* [REQUIRED ACTION]:
Give back the records below exactly, omitting the pictures.

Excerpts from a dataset
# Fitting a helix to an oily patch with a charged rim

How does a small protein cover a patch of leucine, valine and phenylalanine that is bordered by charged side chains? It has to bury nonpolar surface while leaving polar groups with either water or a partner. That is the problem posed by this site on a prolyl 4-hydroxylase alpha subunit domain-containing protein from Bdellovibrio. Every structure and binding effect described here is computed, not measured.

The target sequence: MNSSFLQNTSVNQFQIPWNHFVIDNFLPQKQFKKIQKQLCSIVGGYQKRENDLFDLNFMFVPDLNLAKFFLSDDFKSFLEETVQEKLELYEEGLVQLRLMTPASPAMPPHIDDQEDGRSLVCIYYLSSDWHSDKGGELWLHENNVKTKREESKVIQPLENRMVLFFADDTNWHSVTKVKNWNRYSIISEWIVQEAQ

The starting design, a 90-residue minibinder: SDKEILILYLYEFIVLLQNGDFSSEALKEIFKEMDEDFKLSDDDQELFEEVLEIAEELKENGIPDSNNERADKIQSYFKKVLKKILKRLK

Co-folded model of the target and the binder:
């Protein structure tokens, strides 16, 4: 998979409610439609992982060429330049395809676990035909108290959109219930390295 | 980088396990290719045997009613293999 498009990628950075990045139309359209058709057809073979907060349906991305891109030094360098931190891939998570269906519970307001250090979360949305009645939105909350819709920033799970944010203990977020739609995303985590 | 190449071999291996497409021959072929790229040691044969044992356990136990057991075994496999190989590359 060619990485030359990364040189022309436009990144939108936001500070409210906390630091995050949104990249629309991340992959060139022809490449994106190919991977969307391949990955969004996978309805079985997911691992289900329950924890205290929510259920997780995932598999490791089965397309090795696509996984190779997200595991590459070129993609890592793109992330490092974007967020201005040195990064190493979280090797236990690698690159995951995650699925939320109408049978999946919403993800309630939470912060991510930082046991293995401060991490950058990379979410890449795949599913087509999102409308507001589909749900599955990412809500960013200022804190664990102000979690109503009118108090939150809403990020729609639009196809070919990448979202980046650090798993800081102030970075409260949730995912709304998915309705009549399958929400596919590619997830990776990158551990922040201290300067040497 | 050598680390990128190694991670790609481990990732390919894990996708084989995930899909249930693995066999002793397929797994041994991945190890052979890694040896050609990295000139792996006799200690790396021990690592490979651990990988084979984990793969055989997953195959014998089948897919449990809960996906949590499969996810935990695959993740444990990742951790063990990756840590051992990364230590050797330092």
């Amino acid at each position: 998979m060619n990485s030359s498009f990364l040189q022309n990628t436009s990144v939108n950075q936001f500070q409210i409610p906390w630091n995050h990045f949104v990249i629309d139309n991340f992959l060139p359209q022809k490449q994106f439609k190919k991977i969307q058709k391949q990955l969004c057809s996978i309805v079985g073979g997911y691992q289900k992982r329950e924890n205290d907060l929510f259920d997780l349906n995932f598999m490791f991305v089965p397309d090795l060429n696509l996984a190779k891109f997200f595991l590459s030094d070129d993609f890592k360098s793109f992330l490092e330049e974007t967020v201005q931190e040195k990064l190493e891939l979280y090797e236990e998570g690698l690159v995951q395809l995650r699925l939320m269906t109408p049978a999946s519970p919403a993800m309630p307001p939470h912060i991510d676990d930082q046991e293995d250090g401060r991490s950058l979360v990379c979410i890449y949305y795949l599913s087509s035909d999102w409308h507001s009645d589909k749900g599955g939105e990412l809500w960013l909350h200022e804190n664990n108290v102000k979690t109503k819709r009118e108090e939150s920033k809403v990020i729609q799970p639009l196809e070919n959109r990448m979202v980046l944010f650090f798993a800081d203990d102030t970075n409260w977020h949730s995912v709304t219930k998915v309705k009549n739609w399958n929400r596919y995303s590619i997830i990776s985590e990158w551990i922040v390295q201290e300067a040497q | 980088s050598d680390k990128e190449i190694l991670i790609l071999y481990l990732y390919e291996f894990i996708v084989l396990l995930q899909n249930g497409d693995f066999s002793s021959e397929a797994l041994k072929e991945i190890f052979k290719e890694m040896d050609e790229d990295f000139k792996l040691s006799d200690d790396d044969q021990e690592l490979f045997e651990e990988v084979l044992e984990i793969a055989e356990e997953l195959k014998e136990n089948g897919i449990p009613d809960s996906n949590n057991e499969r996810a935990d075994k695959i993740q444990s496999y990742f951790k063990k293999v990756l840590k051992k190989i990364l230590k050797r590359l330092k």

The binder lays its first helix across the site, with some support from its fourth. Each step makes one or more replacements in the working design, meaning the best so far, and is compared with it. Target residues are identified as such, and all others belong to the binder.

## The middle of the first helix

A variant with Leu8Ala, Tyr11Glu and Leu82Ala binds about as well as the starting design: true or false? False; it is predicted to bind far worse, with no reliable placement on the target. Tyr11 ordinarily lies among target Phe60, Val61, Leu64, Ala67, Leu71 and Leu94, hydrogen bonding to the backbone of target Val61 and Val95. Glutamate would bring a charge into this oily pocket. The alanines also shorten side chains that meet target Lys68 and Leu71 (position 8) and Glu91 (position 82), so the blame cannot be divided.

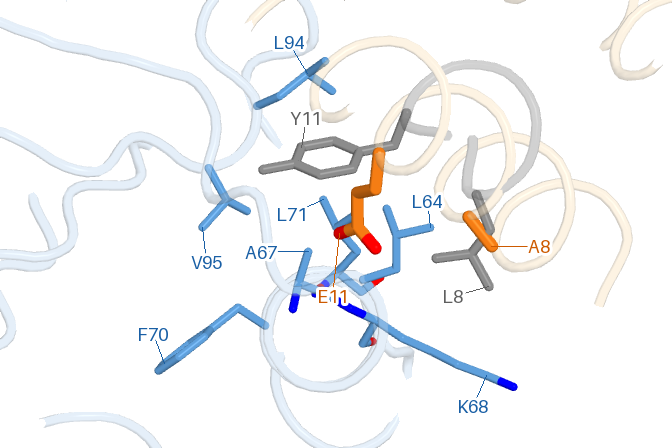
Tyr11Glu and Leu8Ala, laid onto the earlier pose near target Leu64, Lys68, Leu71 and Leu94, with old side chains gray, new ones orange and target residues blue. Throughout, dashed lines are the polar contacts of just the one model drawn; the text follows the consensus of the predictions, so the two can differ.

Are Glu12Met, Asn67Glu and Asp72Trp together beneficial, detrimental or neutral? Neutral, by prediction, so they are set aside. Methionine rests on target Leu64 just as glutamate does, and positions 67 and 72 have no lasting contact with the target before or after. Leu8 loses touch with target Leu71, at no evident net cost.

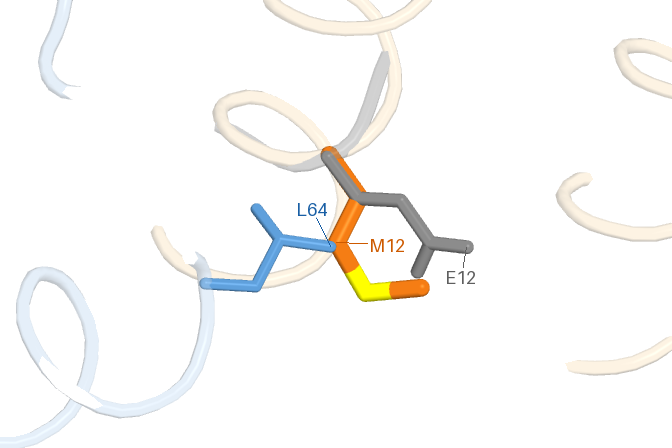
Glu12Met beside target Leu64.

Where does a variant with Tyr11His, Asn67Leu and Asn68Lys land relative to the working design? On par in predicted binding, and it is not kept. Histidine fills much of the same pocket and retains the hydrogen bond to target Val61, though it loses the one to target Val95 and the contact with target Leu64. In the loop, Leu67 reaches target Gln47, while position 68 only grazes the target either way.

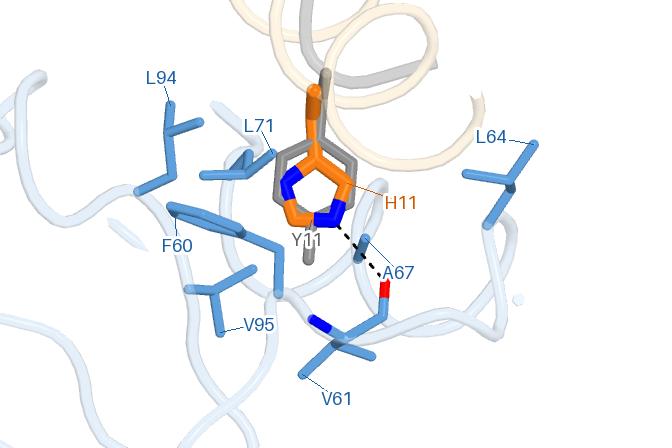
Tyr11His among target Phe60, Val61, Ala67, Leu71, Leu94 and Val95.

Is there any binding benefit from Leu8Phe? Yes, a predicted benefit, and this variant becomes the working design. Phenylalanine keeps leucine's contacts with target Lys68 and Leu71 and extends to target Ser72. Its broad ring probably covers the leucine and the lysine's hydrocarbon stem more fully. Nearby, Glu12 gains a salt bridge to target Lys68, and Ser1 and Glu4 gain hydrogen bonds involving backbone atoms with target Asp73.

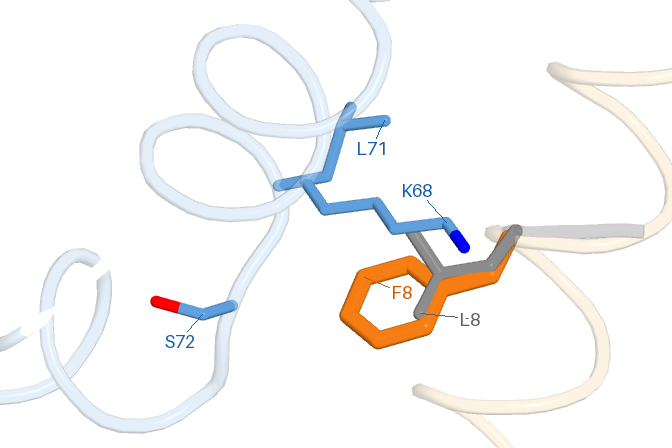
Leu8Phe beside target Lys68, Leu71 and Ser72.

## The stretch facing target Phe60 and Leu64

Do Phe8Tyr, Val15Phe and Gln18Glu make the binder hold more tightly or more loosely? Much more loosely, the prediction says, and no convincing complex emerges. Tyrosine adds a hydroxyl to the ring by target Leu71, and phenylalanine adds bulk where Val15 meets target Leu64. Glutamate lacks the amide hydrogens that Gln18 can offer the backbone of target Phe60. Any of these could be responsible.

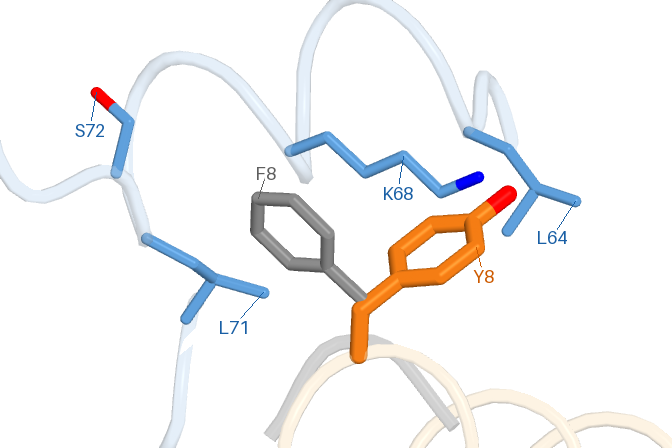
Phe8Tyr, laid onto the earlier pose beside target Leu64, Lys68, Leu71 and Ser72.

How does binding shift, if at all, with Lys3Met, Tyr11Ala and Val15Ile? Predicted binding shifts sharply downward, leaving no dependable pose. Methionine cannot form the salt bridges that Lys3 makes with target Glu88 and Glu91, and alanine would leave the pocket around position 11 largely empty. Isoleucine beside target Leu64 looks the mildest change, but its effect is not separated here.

* [WRITTEN SOLUTION]:
# Fitting a helix to an oily patch with a charged rim

How does a small protein cover a patch of leucine, valine and phenylalanine that is bordered by charged side chains? It has to bury nonpolar surface while leaving polar groups with either water or a partner. That is the problem posed by this site on a prolyl 4-hydroxylase alpha subunit domain-containing protein from Bdellovibrio. Every structure and binding effect described here is computed, not measured.

The target sequence: MNSSFLQNTSVNQFQIPWNHFVIDNFLPQKQFKKIQKQLCSIVGGYQKRENDLFDLNFMFVPDLNLAKFFLSDDFKSFLEETVQEKLELYEEGLVQLRLMTPASPAMPPHIDDQEDGRSLVCIYYLSSDWHSDKGGELWLHENNVKTKREESKVIQPLENRMVLFFADDTNWHSVTKVKNWNRYSIISEWIVQEAQ

The starting design, a 90-residue minibinder: SDKEILILYLYEFIVLLQNGDFSSEALKEIFKEMDEDFKLSDDDQELFEEVLEIAEELKENGIPDSNNERADKIQSYFKKVLKKILKRLK

Co-folded model of the target and the binder:
């Protein structure tokens, strides 16, 4: 998979409610439609992982060429330049395809676990035909108290959109219930390295 | 980088396990290719045997009613293999 498009990628950075990045139309359209058709057809073979907060349906991305891109030094360098931190891939998570269906519970307001250090979360949305009645939105909350819709920033799970944010203990977020739609995303985590 | 190449071999291996497409021959072929790229040691044969044992356990136990057991075994496999190989590359 060619990485030359990364040189022309436009990144939108936001500070409210906390630091995050949104990249629309991340992959060139022809490449994106190919991977969307391949990955969004996978309805079985997911691992289900329950924890205290929510259920997780995932598999490791089965397309090795696509996984190779997200595991590459070129993609890592793109992330490092974007967020201005040195990064190493979280090797236990690698690159995951995650699925939320109408049978999946919403993800309630939470912060991510930082046991293995401060991490950058990379979410890449795949599913087509999102409308507001589909749900599955990412809500960013200022804190664990102000979690109503009118108090939150809403990020729609639009196809070919990448979202980046650090798993800081102030970075409260949730995912709304998915309705009549399958929400596919590619997830990776990158551990922040201290300067040497 | 050598680390990128190694991670790609481990990732390919894990996708084989995930899909249930693995066999002793397929797994041994991945190890052979890694040896050609990295000139792996006799200690790396021990690592490979651990990988084979984990793969055989997953195959014998089948897919449990809960996906949590499969996810935990695959993740444990990742951790063990990756840590051992990364230590050797330092």
């Amino acid at each position: 998979m060619n990485s030359s498009f990364l040189q022309n990628t436009s990144v939108n950075q936001f500070q409210i409610p906390w630091n995050h990045f949104v990249i629309d139309n991340f992959l060139p359209q022809k490449q994106f439609k190919k991977i969307q058709k391949q990955l969004c057809s996978i309805v079985g073979g997911y691992q289900k992982r329950e924890n205290d907060l929510f259920d997780l349906n995932f598999m490791f991305v089965p397309d090795l060429n696509l996984a190779k891109f997200f595991l590459s030094d070129d993609f890592k360098s793109f992330l490092e330049e974007t967020v201005q931190e040195k990064l190493e891939l979280y090797e236990e998570g690698l690159v995951q395809l995650r699925l939320m269906t109408p049978a999946s519970p919403a993800m309630p307001p939470h912060i991510d676990d930082q046991e293995d250090g401060r991490s950058l979360v990379c979410i890449y949305y795949l599913s087509s035909d999102w409308h507001s009645d589909k749900g599955g939105e990412l809500w960013l909350h200022e804190n664990n108290v102000k979690t109503k819709r009118e108090e939150s920033k809403v990020i729609q799970p639009l196809e070919n959109r990448m979202v980046l944010f650090f798993a800081d203990d102030t970075n409260w977020h949730s995912v709304t219930k998915v309705k009549n739609w399958n929400r596919y995303s590619i997830i990776s985590e990158w551990i922040v390295q201290e300067a040497q | 980088s050598d680390k990128e190449i190694l991670i790609l071999y481990l990732y390919e291996f894990i996708v084989l396990l995930q899909n249930g497409d693995f066999s002793s021959e397929a797994l041994k072929e991945i190890f052979k290719e890694m040896d050609e790229d990295f000139k792996l040691s006799d200690d790396d044969q021990e690592l490979f045997e651990e990988v084979l044992e984990i793969a055989e356990e997953l195959k014998e136990n089948g897919i449990p009613d809960s996906n949590n057991e499969r996810a935990d075994k695959i993740q444990s496999y990742f951790k063990k293999v990756l840590k051992k190989i990364l230590k050797r590359l330092k």

The binder lays its first helix across the site, with some support from its fourth. Each step makes one or more replacements in the working design, meaning the best so far, and is compared with it. Target residues are identified as such, and all others belong to the binder.

## The middle of the first helix

A variant with Leu8Ala, Tyr11Glu and Leu82Ala binds about as well as the starting design: true or false? False; it is predicted to bind far worse, with no reliable placement on the target. Tyr11 ordinarily lies among target Phe60, Val61, Leu64, Ala67, Leu71 and Leu94, hydrogen bonding to the backbone of target Val61 and Val95. Glutamate would bring a charge into this oily pocket. The alanines also shorten side chains that meet target Lys68 and Leu71 (position 8) and Glu91 (position 82), so the blame cannot be divided.

Tyr11Glu and Leu8Ala, laid onto the earlier pose near target Leu64, Lys68, Leu71 and Leu94, with old side chains gray, new ones orange and target residues blue. Throughout, dashed lines are the polar contacts of just the one model drawn; the text follows the consensus of the predictions, so the two can differ.

Are Glu12Met, Asn67Glu and Asp72Trp together beneficial, detrimental or neutral? Neutral, by prediction, so they are set aside. Methionine rests on target Leu64 just as glutamate does, and positions 67 and 72 have no lasting contact with the target before or after. Leu8 loses touch with target Leu71, at no evident net cost.

Glu12Met beside target Leu64.

Where does a variant with Tyr11His, Asn67Leu and Asn68Lys land relative to the working design? On par in predicted binding, and it is not kept. Histidine fills much of the same pocket and retains the hydrogen bond to target Val61, though it loses the one to target Val95 and the contact with target Leu64. In the loop, Leu67 reaches target Gln47, while position 68 only grazes the target either way.

Tyr11His among target Phe60, Val61, Ala67, Leu71, Leu94 and Val95.

Is there any binding benefit from Leu8Phe? Yes, a predicted benefit, and this variant becomes the working design. Phenylalanine keeps leucine's contacts with target Lys68 and Leu71 and extends to target Ser72. Its broad ring probably covers the leucine and the lysine's hydrocarbon stem more fully. Nearby, Glu12 gains a salt bridge to target Lys68, and Ser1 and Glu4 gain hydrogen bonds involving backbone atoms with target Asp73.

Leu8Phe beside target Lys68, Leu71 and Ser72.

## The stretch facing target Phe60 and Leu64

Do Phe8Tyr, Val15Phe and Gln18Glu make the binder hold more tightly or more loosely? Much more loosely, the prediction says, and no convincing complex emerges. Tyrosine adds a hydroxyl to the ring by target Leu71, and phenylalanine adds bulk where Val15 meets target Leu64. Glutamate lacks the amide hydrogens that Gln18 can offer the backbone of target Phe60. Any of these could be responsible.

Phe8Tyr, laid onto the earlier pose beside target Leu64, Lys68, Leu71 and Ser72.

How does binding shift, if at all, with Lys3Met, Tyr11Ala and Val15Ile? Predicted binding shifts sharply downward, leaving no dependable pose. Methionine cannot form the salt bridges that Lys3 makes with target Glu88 and Glu91, and alanine would leave the pocket around position 11 largely empty. Isoleucine beside target Leu64 looks the mildest change, but its effect is not separated here.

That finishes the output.